Information shown Block Start

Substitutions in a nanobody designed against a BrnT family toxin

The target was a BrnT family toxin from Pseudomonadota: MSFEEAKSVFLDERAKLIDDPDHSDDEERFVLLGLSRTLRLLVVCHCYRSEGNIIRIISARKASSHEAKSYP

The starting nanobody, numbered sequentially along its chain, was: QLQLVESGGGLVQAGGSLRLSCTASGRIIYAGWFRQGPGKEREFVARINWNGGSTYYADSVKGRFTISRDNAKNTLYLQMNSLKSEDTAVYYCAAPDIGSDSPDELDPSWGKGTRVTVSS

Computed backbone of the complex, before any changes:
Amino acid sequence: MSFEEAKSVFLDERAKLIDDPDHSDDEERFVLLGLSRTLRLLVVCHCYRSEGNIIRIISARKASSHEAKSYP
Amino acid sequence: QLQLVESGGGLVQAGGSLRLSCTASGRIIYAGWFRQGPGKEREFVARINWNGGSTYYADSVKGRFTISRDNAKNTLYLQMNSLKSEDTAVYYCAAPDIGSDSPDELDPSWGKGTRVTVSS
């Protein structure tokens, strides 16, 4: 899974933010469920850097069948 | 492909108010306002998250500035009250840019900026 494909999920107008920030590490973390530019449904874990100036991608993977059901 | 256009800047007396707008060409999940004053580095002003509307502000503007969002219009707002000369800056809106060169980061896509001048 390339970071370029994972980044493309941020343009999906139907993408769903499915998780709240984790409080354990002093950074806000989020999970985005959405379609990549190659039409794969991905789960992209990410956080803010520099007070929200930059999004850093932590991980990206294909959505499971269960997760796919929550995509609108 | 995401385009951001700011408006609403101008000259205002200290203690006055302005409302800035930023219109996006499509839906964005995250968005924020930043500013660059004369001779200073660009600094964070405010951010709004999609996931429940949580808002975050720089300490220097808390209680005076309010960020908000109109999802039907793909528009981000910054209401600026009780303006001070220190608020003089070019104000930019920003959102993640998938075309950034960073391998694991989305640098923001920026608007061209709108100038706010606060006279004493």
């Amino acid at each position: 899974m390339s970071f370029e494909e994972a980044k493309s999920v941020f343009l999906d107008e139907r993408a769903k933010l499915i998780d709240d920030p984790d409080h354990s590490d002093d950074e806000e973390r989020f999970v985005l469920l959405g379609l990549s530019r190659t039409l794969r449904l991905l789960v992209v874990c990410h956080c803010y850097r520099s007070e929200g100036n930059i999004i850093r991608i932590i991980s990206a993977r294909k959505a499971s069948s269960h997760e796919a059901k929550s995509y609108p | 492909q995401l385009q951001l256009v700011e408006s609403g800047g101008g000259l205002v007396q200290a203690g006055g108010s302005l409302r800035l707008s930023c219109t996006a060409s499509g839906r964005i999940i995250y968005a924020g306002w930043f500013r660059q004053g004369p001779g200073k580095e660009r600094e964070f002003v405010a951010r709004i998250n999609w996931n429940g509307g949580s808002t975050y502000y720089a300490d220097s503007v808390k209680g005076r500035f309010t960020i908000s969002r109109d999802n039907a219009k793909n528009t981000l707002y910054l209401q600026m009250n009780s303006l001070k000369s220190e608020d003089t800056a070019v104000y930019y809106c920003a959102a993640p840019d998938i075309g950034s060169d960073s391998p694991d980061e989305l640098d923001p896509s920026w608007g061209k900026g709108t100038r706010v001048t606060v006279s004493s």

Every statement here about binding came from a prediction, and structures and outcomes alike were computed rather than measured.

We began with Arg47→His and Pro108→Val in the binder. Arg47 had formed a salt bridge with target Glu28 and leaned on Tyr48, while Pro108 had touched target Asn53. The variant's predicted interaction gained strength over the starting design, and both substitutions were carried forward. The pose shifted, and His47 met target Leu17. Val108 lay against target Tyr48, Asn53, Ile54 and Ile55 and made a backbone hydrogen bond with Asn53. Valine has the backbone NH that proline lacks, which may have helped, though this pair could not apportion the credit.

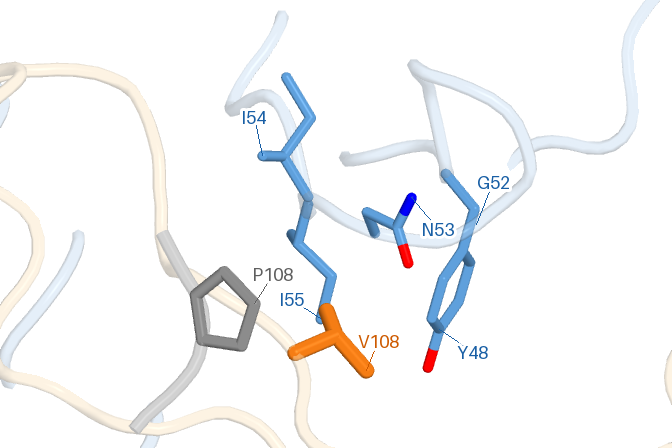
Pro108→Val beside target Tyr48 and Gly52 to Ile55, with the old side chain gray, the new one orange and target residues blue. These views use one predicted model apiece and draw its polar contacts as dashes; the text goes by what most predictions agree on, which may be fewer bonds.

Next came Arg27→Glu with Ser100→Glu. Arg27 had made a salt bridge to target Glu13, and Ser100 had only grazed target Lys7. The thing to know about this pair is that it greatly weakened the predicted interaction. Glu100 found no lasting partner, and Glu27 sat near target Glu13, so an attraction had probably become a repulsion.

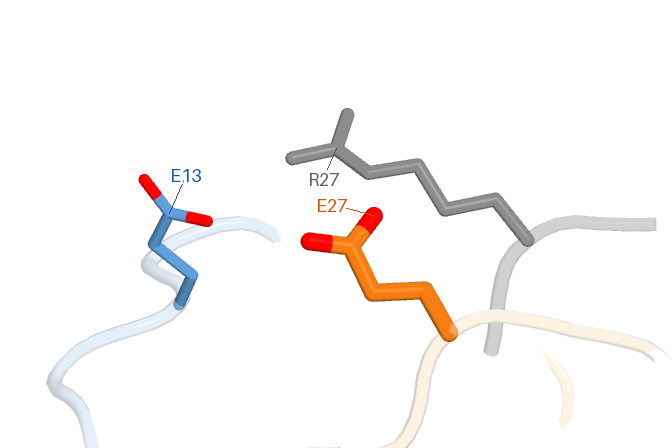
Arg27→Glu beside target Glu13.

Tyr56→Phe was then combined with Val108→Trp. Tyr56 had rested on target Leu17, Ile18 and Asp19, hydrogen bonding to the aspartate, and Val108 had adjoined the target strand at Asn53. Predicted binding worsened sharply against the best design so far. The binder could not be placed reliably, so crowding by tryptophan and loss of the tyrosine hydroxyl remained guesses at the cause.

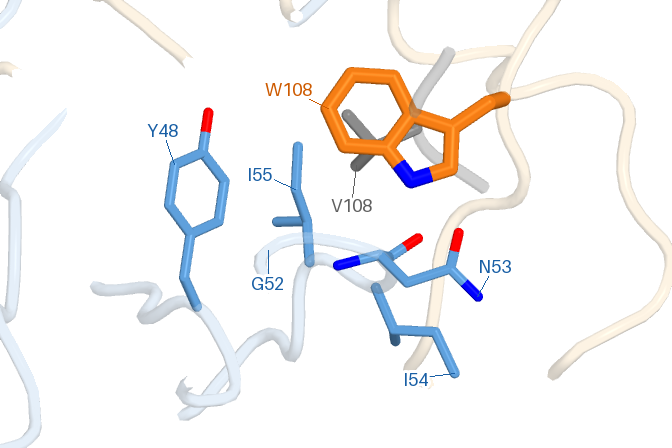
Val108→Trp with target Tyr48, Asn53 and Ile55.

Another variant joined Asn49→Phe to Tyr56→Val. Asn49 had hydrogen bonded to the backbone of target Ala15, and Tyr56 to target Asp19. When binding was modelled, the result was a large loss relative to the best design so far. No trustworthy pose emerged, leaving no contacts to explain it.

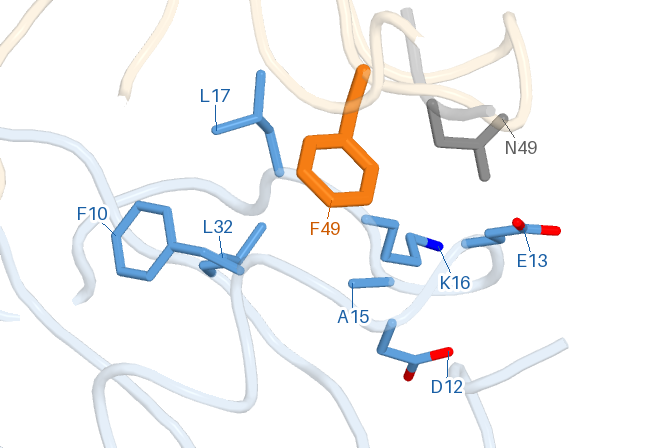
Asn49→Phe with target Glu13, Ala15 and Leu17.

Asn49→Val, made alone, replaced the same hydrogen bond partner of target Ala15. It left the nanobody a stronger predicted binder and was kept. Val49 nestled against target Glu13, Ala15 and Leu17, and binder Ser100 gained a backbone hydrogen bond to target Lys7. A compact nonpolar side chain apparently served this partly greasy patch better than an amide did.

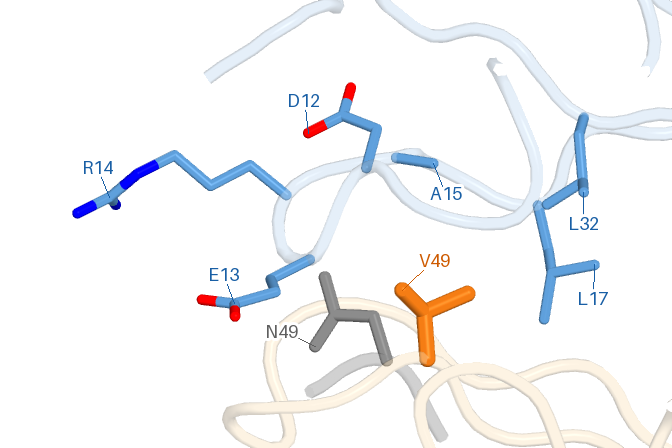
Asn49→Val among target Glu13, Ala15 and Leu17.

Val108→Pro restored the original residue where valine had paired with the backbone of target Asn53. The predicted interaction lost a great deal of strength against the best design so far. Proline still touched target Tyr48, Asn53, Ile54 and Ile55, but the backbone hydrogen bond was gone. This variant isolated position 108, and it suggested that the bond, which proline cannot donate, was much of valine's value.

Information shown Block End

Task instructions: Give nothing but the number of lines in the entries that include "sequence".

Response below: 2